Brief: Gather up every line from the entries below that uses the word "MGLAAAGRQGGTMPAVLNAANEQTVDLFLEEHIHFLDIPRLIERTCDQHRQDWRGAPDLELVLQVDGWARQRVGELQVGPSTDSSAHPL".

Input data:
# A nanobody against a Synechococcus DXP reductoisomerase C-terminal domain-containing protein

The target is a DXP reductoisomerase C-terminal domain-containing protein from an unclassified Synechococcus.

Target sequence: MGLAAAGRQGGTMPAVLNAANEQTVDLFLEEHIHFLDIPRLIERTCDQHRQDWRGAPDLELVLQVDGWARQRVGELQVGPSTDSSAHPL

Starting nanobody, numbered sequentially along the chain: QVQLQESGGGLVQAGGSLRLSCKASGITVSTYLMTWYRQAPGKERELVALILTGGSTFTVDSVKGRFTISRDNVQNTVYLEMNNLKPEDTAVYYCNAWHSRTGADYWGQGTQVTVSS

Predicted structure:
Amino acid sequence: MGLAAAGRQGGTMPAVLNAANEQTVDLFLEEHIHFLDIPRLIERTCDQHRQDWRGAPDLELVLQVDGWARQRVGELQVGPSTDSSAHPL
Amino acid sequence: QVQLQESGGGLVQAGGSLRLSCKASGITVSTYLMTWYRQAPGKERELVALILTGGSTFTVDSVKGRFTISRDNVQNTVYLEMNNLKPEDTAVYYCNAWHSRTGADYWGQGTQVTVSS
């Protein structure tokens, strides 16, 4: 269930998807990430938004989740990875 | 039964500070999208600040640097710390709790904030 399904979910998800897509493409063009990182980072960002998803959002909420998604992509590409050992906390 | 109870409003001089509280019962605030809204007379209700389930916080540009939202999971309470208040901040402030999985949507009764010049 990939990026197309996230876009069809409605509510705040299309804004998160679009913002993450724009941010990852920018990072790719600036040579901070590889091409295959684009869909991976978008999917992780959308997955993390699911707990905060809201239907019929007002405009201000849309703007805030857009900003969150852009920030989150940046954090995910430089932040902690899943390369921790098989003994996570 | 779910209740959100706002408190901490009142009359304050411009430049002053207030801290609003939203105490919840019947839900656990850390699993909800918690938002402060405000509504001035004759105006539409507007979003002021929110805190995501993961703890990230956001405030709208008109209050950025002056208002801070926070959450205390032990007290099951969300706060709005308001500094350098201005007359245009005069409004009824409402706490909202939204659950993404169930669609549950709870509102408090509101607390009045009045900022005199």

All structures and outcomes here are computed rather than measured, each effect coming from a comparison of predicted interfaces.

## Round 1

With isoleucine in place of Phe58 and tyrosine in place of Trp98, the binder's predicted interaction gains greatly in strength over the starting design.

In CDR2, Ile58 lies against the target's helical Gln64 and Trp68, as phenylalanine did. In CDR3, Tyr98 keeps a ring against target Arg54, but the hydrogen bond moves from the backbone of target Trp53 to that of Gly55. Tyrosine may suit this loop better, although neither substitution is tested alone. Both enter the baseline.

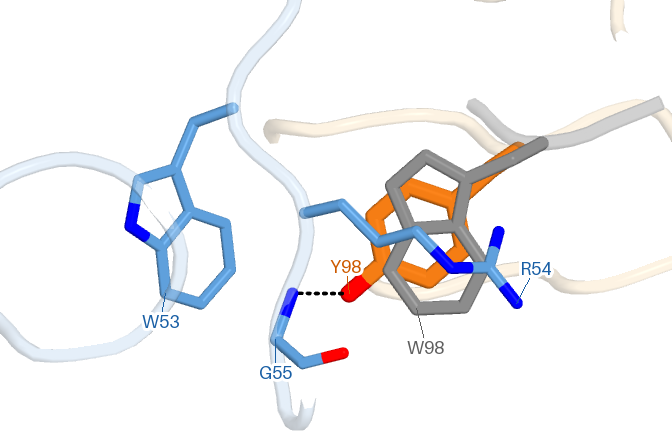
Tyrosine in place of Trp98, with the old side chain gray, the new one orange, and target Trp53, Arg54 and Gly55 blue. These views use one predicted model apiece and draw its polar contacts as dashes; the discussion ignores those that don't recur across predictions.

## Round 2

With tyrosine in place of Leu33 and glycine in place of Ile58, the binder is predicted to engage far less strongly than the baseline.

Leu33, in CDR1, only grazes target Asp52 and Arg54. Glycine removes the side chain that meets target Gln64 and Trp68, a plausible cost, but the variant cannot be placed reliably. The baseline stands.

Result:
Target sequence: MGLAAAGRQGGTMPAVLNAANEQTVDLFLEEHIHFLDIPRLIERTCDQHRQDWRGAPDLELVLQVDGWARQRVGELQVGPSTDSSAHPL
Amino acid sequence: MGLAAAGRQGGTMPAVLNAANEQTVDLFLEEHIHFLDIPRLIERTCDQHRQDWRGAPDLELVLQVDGWARQRVGELQVGPSTDSSAHPL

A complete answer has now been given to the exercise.